• EXERCISE DESCRIPTION
Set out exactly, line by line, the stretch of data below that begins at the line containing "User: Take Glu30" and ends at the line containing "Computed backbone of", with both ends kept.

== DATA FOR THIS EXERCISE

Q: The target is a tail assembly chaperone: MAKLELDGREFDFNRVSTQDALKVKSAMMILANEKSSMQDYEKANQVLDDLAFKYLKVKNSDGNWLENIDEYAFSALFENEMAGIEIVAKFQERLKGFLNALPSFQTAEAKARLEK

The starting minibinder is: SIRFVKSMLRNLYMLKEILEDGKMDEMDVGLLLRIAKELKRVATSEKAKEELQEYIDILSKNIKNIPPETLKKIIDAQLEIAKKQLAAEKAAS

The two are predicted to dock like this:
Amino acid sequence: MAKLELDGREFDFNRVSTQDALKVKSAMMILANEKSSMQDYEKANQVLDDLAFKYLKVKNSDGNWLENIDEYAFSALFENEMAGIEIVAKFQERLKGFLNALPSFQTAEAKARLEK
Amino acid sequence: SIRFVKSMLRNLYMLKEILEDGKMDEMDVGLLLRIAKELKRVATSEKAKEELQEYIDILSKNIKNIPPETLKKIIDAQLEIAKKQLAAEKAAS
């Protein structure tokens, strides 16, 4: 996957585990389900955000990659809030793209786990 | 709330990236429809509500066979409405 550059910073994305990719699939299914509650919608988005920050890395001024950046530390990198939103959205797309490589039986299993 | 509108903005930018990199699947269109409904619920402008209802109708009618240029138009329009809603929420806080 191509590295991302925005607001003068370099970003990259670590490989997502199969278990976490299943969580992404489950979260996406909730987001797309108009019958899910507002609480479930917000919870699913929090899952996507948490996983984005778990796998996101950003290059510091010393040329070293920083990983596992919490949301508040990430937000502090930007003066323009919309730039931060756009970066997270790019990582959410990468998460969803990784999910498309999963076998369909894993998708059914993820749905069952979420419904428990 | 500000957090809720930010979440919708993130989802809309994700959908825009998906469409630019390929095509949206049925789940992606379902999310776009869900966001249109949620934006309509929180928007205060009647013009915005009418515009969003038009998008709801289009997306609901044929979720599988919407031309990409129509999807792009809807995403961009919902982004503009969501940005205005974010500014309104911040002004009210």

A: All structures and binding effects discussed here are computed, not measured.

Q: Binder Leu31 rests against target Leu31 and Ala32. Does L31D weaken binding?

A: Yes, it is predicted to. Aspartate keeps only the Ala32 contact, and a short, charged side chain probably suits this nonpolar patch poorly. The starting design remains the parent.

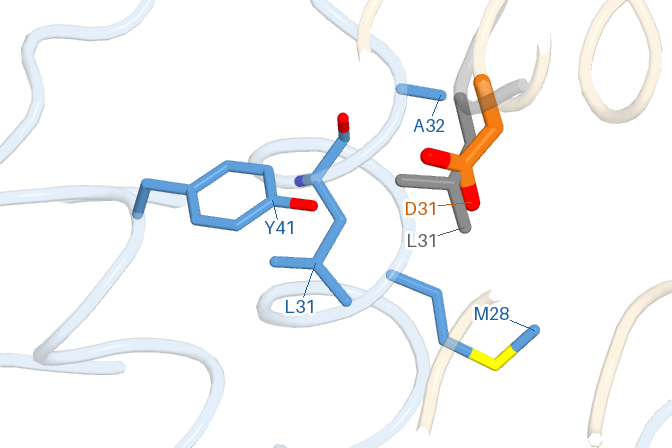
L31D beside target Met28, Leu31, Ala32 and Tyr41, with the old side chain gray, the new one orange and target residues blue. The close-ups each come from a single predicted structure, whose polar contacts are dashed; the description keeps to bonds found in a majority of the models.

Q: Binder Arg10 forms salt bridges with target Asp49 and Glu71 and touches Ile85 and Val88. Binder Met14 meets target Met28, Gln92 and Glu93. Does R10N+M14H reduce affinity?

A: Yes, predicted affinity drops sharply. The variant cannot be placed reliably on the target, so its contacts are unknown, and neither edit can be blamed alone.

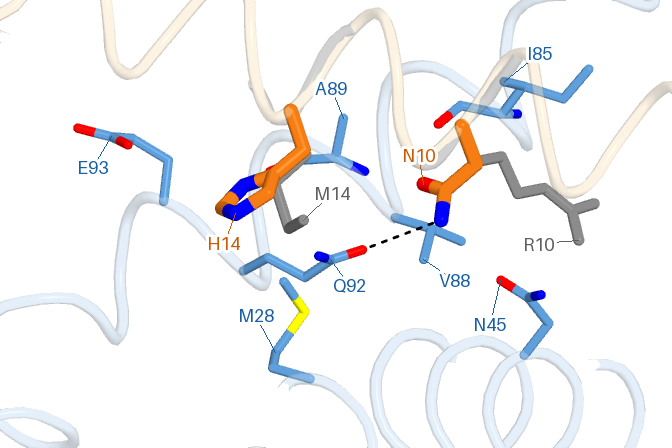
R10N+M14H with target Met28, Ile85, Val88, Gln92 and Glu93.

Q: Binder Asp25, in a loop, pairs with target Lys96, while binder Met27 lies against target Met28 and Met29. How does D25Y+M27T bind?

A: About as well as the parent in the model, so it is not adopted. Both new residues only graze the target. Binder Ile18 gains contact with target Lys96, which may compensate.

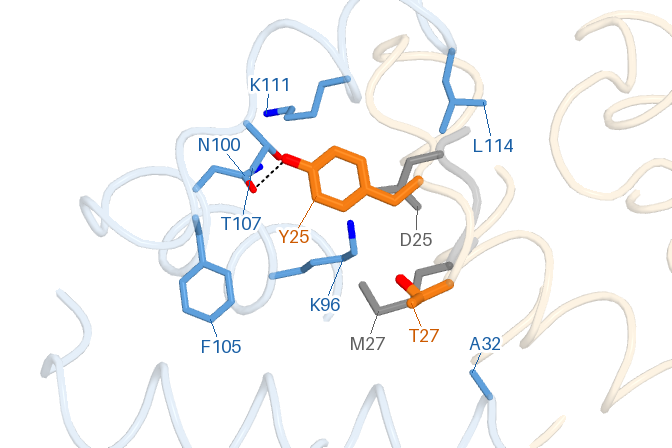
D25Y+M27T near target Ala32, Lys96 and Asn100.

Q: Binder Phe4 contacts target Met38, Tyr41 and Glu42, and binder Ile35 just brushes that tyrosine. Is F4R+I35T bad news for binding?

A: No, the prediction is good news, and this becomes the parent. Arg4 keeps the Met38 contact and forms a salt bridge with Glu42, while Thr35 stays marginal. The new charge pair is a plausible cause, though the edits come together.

====
== DATA FOR THIS EXERCISE

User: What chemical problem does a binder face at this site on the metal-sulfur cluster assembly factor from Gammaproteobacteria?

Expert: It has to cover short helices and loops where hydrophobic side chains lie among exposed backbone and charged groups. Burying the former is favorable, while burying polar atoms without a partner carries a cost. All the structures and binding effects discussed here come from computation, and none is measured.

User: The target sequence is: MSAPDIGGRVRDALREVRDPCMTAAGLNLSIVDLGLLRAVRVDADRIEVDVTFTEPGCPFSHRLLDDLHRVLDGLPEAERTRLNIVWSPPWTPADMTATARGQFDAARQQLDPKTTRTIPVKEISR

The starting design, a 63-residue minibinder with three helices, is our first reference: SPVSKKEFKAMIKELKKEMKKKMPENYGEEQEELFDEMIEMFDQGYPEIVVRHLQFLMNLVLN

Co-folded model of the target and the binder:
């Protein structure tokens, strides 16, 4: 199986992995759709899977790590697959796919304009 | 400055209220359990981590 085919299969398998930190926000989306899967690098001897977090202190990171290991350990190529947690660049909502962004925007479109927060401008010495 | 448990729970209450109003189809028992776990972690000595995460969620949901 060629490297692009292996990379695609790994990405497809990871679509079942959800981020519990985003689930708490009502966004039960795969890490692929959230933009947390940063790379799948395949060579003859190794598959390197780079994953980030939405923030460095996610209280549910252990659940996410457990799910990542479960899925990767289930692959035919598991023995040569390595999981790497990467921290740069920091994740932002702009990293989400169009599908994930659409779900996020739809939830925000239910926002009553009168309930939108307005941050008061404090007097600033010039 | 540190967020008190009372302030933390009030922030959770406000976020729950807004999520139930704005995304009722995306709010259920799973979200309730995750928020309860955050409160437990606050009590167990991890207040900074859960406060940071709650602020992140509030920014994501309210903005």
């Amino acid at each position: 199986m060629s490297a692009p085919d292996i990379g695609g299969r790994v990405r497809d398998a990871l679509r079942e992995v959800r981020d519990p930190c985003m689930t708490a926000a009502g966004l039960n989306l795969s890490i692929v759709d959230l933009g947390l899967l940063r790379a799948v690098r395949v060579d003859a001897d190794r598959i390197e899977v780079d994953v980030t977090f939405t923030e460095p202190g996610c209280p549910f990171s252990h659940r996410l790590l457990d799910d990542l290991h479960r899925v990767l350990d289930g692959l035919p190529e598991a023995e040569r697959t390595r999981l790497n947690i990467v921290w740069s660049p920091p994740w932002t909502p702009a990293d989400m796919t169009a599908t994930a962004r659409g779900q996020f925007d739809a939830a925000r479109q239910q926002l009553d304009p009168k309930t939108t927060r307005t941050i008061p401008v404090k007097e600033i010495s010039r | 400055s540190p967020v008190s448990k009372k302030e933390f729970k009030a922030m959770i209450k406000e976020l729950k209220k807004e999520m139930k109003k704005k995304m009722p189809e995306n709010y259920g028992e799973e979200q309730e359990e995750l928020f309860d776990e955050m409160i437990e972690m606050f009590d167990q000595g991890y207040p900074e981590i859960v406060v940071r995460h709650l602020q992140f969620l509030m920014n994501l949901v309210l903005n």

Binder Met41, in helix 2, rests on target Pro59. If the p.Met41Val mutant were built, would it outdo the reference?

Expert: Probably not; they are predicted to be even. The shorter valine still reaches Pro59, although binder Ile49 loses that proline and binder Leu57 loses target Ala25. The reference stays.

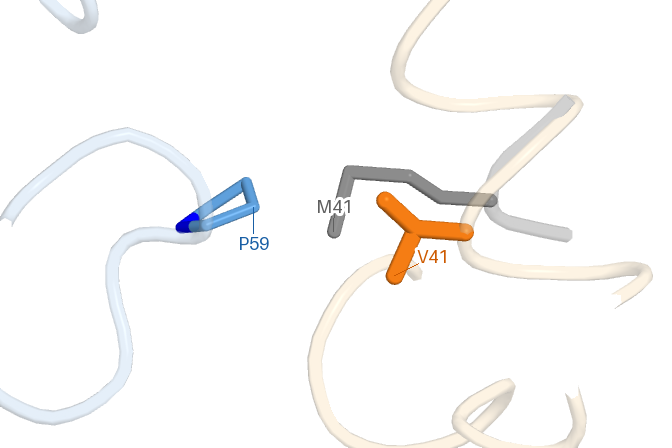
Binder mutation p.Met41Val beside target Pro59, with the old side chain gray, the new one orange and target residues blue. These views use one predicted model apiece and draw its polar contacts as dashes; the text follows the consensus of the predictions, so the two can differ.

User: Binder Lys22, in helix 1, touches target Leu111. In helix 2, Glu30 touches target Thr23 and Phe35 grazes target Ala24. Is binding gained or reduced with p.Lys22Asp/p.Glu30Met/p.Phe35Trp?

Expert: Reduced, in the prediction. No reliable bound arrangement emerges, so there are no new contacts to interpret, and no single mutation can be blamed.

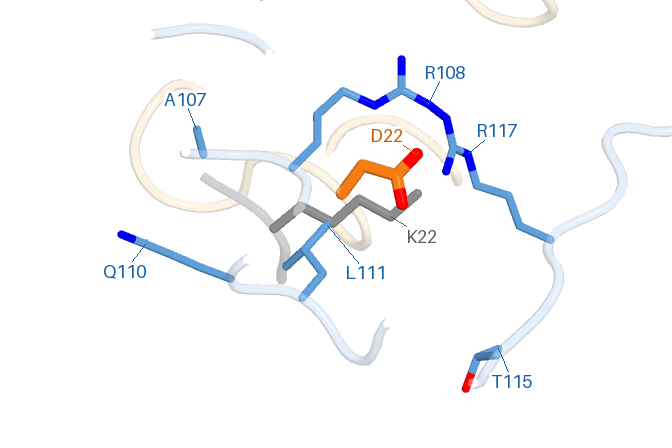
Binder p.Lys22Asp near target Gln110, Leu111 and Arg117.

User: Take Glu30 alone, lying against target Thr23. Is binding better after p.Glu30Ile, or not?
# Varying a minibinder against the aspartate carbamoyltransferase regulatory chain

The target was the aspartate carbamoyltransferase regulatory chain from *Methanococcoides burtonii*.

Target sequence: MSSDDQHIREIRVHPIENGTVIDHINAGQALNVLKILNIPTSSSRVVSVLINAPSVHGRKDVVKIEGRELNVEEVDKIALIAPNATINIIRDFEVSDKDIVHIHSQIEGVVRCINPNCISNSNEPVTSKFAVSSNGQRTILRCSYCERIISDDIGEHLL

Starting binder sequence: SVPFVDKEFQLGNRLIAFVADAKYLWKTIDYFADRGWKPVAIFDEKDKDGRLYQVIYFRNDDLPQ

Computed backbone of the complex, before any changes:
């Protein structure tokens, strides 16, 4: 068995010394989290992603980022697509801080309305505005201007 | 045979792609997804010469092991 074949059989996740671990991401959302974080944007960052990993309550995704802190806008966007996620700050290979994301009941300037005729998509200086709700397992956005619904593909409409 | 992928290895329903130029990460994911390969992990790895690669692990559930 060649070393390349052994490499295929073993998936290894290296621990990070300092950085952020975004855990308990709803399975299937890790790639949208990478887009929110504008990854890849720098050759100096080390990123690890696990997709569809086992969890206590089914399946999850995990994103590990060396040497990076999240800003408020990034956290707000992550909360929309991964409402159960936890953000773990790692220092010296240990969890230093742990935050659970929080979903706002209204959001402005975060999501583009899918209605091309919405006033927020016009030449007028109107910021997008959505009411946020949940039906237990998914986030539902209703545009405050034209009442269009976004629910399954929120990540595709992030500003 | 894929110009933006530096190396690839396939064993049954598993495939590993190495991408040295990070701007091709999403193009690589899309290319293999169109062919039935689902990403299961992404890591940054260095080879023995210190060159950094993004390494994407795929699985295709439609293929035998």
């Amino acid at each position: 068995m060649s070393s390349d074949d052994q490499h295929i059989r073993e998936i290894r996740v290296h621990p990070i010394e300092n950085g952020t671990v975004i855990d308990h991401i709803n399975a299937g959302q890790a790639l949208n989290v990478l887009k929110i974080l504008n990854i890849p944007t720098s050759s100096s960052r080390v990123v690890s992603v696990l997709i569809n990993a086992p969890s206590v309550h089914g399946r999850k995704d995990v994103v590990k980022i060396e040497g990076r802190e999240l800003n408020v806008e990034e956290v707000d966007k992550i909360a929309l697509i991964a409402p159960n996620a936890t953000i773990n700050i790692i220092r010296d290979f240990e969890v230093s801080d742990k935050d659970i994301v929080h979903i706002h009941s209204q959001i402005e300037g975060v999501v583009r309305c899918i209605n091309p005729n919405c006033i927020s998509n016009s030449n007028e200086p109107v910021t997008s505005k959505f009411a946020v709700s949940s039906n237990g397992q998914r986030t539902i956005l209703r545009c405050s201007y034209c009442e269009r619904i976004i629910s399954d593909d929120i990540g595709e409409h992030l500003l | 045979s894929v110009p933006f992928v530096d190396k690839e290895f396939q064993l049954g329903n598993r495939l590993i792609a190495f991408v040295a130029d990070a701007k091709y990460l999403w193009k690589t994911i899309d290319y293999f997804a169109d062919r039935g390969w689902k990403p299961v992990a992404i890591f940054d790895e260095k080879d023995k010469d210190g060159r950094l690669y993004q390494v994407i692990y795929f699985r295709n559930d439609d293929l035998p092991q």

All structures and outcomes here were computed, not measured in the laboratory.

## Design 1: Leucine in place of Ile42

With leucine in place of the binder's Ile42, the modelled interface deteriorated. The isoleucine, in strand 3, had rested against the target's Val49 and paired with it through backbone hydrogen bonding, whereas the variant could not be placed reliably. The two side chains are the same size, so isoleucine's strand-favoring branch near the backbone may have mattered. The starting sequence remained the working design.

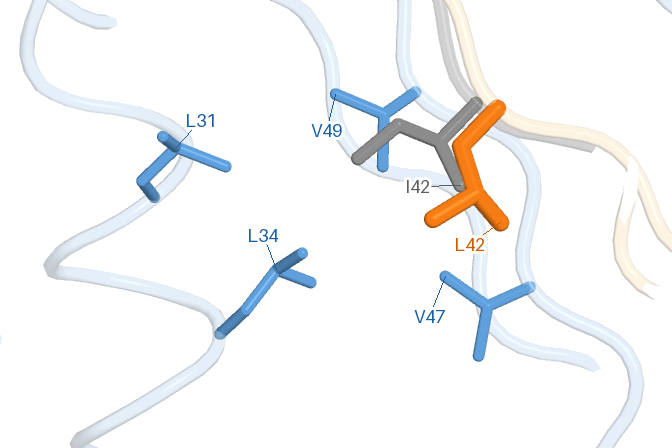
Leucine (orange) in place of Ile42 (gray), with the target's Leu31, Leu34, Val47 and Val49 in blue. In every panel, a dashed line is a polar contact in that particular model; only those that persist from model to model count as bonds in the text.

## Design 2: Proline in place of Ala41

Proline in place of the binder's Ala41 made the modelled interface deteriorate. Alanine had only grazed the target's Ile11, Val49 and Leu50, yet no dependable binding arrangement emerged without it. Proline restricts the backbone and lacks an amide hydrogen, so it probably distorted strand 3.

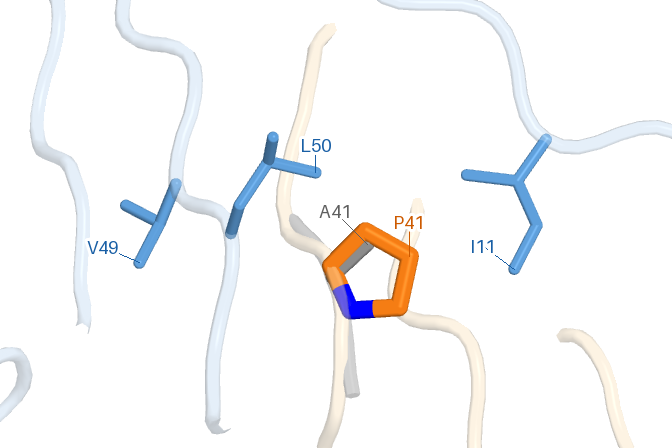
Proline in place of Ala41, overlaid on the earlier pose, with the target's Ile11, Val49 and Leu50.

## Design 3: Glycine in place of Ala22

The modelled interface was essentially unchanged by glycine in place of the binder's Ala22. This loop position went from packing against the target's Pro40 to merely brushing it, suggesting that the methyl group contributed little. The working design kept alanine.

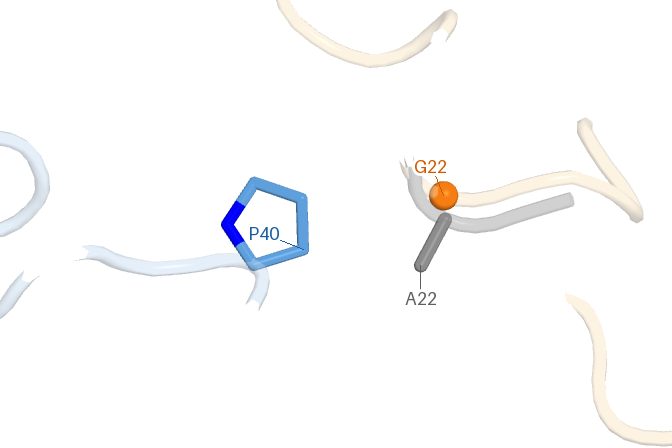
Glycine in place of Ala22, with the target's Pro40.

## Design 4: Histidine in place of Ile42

====

• RESPONSE
User: Take Glu30 alone, lying against target Thr23. Is binding better after p.Glu30Ile, or not?
# Varying a minibinder against the aspartate carbamoyltransferase regulatory chain

The target was the aspartate carbamoyltransferase regulatory chain from *Methanococcoides burtonii*.

Target sequence: MSSDDQHIREIRVHPIENGTVIDHINAGQALNVLKILNIPTSSSRVVSVLINAPSVHGRKDVVKIEGRELNVEEVDKIALIAPNATINIIRDFEVSDKDIVHIHSQIEGVVRCINPNCISNSNEPVTSKFAVSSNGQRTILRCSYCERIISDDIGEHLL

Starting binder sequence: SVPFVDKEFQLGNRLIAFVADAKYLWKTIDYFADRGWKPVAIFDEKDKDGRLYQVIYFRNDDLPQ

Computed backbone of the complex, before any changes:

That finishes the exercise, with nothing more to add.